In the past breast cancer mainly affected older women already in their menopause. It is now not uncommon for breast cancer to be diagnosed in much younger women who are still of childbearing age.
The likelihood of a woman becoming temporarily or permanently menopausal as a result of treatment depends mostly on her age and the type of treatment. Current breast cancer treatments involve surgery, radiation, chemotherapy and anti-oestrogen treatment (e.g. Cyclophosphamide, Tamoxifen and Aromadex). These are used in various combinations depending on the age of the patient and the stage of the disease.
Cyclophosphomide (used in most chemo therapy regimens for women with hormonal receptive cancer) is considered highly toxic to the ovaries.
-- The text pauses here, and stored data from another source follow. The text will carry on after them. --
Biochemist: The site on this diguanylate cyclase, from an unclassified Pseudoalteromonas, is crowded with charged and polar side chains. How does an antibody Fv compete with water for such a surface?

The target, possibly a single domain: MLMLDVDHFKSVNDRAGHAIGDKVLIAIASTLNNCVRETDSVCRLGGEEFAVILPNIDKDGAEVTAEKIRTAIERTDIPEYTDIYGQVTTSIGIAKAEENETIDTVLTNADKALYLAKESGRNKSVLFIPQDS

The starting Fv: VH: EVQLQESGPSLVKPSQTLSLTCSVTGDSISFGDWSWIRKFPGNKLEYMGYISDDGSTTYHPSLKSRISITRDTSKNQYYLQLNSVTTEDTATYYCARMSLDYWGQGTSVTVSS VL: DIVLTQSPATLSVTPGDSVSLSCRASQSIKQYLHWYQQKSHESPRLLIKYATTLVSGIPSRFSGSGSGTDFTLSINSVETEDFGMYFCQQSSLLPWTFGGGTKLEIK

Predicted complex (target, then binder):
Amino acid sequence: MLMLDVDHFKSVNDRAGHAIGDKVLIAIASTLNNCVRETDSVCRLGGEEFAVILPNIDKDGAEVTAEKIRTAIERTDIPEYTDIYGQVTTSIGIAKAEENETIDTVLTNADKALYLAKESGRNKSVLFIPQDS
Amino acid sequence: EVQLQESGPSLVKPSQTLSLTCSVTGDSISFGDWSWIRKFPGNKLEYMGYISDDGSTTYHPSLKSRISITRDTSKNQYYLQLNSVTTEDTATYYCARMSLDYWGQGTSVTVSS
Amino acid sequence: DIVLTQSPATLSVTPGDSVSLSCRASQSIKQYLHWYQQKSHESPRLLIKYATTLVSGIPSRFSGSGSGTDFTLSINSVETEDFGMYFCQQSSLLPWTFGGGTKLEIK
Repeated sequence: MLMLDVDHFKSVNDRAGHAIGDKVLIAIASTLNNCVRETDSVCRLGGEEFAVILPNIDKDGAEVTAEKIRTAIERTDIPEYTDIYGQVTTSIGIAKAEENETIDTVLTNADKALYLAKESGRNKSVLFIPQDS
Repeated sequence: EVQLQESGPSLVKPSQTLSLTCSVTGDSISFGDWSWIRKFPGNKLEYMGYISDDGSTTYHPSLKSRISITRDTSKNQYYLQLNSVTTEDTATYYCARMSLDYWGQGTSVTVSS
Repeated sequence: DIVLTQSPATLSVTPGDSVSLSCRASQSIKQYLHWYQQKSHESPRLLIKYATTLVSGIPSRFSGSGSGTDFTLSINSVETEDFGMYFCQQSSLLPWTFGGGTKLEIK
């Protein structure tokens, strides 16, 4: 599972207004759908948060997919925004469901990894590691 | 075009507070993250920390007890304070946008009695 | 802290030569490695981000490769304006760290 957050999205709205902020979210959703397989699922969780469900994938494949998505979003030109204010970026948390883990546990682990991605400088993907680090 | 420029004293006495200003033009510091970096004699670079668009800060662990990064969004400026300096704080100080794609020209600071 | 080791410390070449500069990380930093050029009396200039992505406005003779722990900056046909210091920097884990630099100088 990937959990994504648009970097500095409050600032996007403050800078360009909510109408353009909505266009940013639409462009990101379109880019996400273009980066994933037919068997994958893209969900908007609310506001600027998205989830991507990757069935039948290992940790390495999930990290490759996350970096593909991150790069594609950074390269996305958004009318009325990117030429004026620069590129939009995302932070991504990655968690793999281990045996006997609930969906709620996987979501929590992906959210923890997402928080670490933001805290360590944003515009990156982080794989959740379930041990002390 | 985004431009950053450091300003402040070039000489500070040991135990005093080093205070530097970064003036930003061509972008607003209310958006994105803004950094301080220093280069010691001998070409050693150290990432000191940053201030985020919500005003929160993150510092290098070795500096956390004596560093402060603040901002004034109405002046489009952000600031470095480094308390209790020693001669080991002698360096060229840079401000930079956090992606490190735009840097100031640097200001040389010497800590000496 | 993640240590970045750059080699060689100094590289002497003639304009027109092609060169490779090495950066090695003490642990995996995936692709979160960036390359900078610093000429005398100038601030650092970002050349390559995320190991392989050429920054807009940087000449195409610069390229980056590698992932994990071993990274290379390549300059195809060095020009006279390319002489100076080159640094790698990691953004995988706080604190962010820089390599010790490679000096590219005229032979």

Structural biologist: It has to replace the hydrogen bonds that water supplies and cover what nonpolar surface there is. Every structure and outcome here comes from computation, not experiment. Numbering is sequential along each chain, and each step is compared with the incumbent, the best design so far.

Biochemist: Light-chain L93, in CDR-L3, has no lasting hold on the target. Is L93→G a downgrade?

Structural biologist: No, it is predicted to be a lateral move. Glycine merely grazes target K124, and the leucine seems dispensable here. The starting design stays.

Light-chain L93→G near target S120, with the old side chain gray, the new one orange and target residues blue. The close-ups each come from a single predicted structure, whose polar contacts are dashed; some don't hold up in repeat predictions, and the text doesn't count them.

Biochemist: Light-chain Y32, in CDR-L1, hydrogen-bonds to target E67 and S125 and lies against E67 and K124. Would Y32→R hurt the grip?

Studies show that 15% of 35-year-old, 40% of 40-year-old and 75% of 45-year-old women were menopausal one year after this type of therapy. If Tamoxifen is also used the risk of menopause increases.
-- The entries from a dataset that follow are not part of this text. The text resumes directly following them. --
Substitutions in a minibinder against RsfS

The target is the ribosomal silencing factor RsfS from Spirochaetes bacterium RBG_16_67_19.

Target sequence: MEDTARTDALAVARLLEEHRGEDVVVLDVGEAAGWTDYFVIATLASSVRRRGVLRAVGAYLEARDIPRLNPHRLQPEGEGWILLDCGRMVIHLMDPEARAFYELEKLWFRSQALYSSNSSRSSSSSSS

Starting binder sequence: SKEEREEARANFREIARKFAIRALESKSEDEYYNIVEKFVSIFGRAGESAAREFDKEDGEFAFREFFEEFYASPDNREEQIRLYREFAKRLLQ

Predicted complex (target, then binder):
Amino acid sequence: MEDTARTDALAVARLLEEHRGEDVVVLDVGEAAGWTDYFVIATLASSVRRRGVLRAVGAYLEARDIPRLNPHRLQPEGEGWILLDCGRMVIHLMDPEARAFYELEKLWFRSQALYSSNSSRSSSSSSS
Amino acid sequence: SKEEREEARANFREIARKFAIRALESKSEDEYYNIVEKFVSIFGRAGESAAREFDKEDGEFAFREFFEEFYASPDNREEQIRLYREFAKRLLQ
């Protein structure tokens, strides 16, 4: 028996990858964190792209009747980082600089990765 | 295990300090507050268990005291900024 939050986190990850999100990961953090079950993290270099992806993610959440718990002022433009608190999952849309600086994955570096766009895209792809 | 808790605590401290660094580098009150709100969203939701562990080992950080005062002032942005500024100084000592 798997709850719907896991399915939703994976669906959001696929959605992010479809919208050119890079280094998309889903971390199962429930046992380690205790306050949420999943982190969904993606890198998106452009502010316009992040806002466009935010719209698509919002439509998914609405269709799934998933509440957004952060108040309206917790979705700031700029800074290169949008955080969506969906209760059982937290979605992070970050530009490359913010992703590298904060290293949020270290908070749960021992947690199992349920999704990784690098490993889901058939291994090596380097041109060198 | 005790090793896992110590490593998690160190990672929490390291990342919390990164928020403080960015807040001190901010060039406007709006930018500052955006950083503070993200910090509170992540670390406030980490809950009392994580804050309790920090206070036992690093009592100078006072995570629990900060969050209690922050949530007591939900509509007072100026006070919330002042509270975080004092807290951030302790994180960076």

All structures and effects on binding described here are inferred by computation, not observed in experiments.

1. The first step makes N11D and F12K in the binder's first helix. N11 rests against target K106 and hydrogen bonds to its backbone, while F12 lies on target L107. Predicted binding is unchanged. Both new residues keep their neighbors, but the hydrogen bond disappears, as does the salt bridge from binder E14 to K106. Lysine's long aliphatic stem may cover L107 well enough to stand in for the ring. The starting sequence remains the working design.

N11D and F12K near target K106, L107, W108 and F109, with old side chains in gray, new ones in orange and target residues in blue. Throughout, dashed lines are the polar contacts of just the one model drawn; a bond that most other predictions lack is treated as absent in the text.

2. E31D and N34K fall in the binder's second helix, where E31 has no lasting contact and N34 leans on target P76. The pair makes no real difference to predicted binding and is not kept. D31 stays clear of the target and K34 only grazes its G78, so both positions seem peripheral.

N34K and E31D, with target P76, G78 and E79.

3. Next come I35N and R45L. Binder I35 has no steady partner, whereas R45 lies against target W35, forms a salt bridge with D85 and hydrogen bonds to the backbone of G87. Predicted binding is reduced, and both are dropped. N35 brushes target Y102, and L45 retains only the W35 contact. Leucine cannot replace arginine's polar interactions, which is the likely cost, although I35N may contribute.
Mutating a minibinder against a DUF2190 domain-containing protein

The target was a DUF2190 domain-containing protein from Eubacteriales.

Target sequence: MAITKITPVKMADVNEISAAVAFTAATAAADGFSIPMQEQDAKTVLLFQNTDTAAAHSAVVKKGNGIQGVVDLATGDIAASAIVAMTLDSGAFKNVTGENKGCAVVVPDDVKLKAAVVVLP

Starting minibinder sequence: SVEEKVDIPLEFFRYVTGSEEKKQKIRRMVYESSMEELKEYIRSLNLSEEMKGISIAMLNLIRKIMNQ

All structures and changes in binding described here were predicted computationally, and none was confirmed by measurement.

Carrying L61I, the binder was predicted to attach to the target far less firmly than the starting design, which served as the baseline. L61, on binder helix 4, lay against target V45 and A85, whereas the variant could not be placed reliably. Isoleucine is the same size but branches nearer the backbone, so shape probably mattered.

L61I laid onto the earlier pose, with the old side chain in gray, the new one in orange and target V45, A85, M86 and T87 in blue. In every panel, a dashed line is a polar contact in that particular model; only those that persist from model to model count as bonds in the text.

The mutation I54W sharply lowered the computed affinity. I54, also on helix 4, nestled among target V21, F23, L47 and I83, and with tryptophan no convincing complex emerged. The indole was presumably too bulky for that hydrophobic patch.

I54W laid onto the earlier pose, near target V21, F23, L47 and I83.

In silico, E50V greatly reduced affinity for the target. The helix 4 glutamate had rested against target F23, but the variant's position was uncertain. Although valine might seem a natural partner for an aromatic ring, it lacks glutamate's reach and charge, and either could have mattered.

So, women under 40 tend to lose their menstruation temporarily. But menopause seems to happen sooner in women over 40 and is less likely to be reversible.
What are the symptoms of menopause?
The early and immediate symptoms are: – hot flushes – irritability – heart palpitations – insomnia – inability to concentrate – forgetfulness – amenorrhea (absence of a period) – headaches – depression – weight gain – joint pain – decreased sex drive.
These symptoms are often the ones that lead women to seek medical attention. The cancer diagnosis and treatment can cause many of the same symptoms and this can be confusing. If you are unsure as to the cause of your symptoms you must discuss it with your supervising doctor.
How can these symptoms be treated safely?
Hormone Replacement Therapy (HRT) is not generally recommended for breast cancer survivors. This is mainly because of concerns that the cancer will worsen or that cancer could recur. Alternatives to HRT have to be the first line of treatment such as Dixirit for hot flushes; antidepressants for anxiety, depression and mood swings; gingko biloba for forgetfulness and loss of concentration and paracetamol-based painkillers for headaches.
These are just some examples of treatment options. Most of these require prescriptions. Always discuss your symptoms with your oncologist or gynaecologist. They may have other useful non-medical suggestions.